Lloyd's Register for 1796 shows Golden Groves master changing from Proudfoot to "W. H_dg__n", her owner to Wood, and her trade to London—"StK__ts".

==Fate==
A Golden Grove was wrecked on 18 November 1795 at Chesil Beach, Dorset. Lloyd's List reported on 20 November that Golden Grove, Hodzard, master, was wrecked on Portland Beach on her way to St Kitts, and that very little of her cargo was saved. (Golden Grove is no longer listed in Lloyd's Register in 1796.)

Golden Grove was one of seven vessels wrecked in the same storm. At the time, Golden Grove and at least five of the other vessels that were wrecked were part of Admiral Christian's fleet that was sailing to capture islands in the West Indies. The British fleet did not leave Spithead until 16 November; two days after departing, a westerly gale blew up, dispersing the fleet and driving the ships back to port.

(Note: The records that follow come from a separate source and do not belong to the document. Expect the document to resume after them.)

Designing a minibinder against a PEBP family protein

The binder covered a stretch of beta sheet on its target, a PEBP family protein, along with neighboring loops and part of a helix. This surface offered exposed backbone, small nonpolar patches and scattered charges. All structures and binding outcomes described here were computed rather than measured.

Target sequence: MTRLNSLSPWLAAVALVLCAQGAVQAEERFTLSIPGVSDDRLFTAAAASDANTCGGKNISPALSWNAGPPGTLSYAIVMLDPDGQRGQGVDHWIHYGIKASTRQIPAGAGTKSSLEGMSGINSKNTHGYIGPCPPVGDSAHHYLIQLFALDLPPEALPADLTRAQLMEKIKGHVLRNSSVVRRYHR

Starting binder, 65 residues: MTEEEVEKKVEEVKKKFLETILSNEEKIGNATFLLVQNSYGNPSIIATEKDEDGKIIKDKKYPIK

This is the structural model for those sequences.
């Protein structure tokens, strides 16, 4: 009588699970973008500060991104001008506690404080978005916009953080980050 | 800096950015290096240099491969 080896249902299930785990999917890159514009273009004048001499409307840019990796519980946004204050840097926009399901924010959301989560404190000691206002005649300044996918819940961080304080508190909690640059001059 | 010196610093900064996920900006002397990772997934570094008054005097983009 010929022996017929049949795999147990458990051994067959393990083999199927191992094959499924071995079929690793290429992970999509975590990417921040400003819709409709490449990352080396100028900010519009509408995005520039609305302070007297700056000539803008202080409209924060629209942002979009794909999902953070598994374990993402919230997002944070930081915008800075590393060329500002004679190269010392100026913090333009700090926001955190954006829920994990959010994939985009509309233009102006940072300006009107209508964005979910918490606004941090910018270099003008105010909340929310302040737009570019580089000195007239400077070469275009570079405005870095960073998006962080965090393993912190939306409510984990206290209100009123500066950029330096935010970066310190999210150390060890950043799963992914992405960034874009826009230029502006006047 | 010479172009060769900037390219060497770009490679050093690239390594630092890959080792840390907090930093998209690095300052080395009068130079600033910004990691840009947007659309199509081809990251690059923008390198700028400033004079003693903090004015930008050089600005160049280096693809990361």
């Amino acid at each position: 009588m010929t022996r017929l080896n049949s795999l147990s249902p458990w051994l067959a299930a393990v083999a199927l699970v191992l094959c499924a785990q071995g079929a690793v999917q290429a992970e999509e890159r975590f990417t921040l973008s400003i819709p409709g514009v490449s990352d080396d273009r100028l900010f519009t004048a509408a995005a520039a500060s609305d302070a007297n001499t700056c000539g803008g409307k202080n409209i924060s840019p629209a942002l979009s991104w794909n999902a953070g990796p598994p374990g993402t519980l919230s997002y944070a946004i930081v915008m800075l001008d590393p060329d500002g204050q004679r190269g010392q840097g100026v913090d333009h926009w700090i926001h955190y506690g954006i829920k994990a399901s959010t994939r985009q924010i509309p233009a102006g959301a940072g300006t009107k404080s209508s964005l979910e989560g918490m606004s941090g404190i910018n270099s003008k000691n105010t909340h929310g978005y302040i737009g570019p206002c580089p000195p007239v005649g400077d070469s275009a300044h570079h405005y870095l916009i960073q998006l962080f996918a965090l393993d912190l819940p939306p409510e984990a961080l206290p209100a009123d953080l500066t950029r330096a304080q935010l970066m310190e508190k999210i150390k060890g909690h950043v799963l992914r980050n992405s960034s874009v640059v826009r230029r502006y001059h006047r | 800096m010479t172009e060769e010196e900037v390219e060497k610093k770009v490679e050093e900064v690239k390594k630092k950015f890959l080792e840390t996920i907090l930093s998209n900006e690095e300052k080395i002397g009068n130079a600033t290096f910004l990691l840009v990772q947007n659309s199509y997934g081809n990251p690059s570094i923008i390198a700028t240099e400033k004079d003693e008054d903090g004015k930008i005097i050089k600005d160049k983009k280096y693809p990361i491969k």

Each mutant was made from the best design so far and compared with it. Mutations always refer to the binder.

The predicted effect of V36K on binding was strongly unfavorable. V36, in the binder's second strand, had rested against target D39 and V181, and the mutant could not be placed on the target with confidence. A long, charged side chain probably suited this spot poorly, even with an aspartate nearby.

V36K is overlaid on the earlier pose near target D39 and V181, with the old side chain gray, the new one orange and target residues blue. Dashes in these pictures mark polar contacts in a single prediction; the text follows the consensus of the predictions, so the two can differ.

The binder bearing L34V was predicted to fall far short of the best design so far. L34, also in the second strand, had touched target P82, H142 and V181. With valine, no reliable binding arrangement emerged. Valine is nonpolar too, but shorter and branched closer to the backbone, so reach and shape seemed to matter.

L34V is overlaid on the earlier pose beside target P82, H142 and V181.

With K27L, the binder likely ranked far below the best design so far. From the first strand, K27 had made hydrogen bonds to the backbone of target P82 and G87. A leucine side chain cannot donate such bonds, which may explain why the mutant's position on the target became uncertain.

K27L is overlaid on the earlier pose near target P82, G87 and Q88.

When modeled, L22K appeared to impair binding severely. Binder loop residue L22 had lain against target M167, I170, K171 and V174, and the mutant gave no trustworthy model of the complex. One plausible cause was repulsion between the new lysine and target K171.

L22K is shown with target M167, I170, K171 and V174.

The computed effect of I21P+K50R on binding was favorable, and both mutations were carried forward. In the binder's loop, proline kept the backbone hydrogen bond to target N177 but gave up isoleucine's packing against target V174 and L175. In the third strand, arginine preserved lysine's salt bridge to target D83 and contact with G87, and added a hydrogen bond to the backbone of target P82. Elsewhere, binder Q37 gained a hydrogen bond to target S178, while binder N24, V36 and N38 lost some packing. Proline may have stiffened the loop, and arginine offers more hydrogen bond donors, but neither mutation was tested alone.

Several of the merchantmen, Golden Grove among them, were wrecked with heavy loss of life; over 200 bodies were washed up on the coastline between Portland and Bridport.

The mate, and some passengers and members of Golden Gates crew survived.

The expeditionary force finally sailed between mid-February and mid-March. In May–June the British succeeded in capturing St Lucia, Saint Vincent, and Grenada.

Court case: The loss of Golden Grove gave rise to a court case over her insurance, a case that was still quoted some at least 70 years later. When she was wrecked, one of the underwriters paid £284 5s. When the underwriter discovered that she had sailed without receiving her sailing instructions, he sued for the return of the payment on the grounds that she had not legally joined the convoy when it sailed. Golden Grove had left Portsmouth and arrived at the rendezvous while the convoy was under weigh. However, her master did not arrive until some hours later, and so did not receive the sailing instructions until the next day, vitiating the policy, which required that she sail in convoy. The jury found for the underwriter.